══ Dataset entries ══

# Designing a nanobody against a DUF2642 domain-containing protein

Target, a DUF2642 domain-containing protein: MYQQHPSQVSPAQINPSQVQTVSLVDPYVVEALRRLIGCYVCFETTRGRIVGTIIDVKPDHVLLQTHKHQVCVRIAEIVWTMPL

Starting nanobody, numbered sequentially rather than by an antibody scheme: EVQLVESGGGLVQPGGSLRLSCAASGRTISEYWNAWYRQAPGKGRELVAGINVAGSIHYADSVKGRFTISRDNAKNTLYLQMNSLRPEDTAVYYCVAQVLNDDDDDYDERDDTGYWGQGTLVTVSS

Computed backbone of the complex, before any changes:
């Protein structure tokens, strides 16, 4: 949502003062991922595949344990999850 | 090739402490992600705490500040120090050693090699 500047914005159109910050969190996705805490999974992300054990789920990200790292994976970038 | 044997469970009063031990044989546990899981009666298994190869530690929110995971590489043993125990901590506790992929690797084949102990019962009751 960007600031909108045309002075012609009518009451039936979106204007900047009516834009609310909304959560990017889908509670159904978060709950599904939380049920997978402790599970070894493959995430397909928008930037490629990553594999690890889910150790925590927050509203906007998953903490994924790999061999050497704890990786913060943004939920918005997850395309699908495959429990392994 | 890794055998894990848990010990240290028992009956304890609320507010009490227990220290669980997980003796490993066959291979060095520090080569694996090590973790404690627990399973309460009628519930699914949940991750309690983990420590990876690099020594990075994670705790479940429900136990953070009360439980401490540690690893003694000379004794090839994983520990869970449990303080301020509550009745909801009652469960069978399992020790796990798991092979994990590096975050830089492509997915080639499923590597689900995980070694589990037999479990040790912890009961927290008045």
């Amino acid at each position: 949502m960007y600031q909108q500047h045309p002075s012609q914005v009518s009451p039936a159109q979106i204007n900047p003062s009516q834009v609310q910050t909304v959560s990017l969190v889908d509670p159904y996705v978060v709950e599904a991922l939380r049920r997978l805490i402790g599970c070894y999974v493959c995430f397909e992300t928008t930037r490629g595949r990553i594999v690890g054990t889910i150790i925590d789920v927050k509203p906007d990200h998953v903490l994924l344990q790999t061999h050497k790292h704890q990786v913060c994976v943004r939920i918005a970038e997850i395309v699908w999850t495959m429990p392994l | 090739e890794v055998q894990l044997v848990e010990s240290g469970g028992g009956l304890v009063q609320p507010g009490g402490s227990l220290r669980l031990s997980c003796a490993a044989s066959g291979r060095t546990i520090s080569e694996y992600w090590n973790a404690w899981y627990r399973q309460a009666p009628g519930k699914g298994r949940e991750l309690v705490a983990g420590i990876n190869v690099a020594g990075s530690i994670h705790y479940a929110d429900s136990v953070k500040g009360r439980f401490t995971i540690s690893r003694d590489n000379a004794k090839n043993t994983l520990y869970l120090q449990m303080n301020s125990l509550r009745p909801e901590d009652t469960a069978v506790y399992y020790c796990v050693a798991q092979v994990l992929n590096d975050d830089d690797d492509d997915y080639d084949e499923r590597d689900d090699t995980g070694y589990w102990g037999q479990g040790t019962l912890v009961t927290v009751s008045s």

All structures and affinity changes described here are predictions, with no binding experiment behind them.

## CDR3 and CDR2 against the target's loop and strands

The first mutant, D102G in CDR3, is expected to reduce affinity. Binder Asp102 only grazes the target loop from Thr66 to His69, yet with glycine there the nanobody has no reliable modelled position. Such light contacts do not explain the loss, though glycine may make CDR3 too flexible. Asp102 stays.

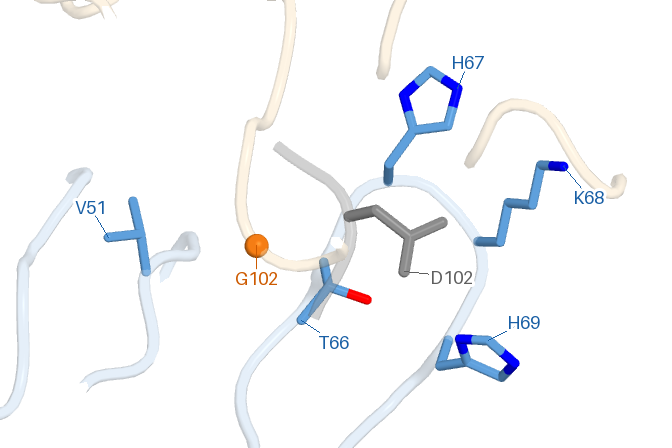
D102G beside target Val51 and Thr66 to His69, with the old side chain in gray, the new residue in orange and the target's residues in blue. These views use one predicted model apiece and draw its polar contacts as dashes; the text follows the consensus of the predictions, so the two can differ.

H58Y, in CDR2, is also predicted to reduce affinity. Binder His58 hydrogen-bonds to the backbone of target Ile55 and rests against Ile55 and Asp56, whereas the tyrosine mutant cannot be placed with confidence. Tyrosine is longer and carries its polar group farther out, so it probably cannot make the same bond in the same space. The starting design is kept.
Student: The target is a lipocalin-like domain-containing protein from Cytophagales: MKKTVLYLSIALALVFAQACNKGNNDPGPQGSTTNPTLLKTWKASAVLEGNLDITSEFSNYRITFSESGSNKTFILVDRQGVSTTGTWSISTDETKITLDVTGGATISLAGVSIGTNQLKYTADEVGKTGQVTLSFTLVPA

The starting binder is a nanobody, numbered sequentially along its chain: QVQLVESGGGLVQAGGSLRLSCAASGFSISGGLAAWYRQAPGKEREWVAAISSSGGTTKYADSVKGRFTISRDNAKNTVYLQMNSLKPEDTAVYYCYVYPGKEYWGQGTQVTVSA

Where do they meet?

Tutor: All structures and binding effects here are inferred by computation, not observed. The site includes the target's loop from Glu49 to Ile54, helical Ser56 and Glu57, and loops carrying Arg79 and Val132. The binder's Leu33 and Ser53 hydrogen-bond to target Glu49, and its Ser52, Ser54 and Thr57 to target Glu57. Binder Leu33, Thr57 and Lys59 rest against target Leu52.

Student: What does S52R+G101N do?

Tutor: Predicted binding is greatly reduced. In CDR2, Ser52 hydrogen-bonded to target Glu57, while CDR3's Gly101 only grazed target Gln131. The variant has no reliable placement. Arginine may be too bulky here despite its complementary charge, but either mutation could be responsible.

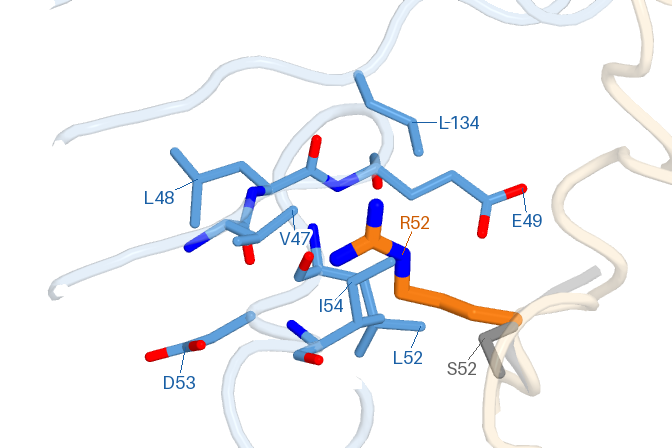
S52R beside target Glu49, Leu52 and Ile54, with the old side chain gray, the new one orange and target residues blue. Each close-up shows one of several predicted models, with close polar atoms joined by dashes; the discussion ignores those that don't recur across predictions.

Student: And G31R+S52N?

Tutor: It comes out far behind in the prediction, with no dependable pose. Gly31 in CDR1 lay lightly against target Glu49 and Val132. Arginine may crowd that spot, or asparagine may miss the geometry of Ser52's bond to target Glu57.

═══

_Task details:_
Show the lines where the word "changes" appears in the entries.

_Answer space:_
Computed backbone of the complex, before any changes:
All structures and affinity changes described here are predictions, with no binding experiment behind them.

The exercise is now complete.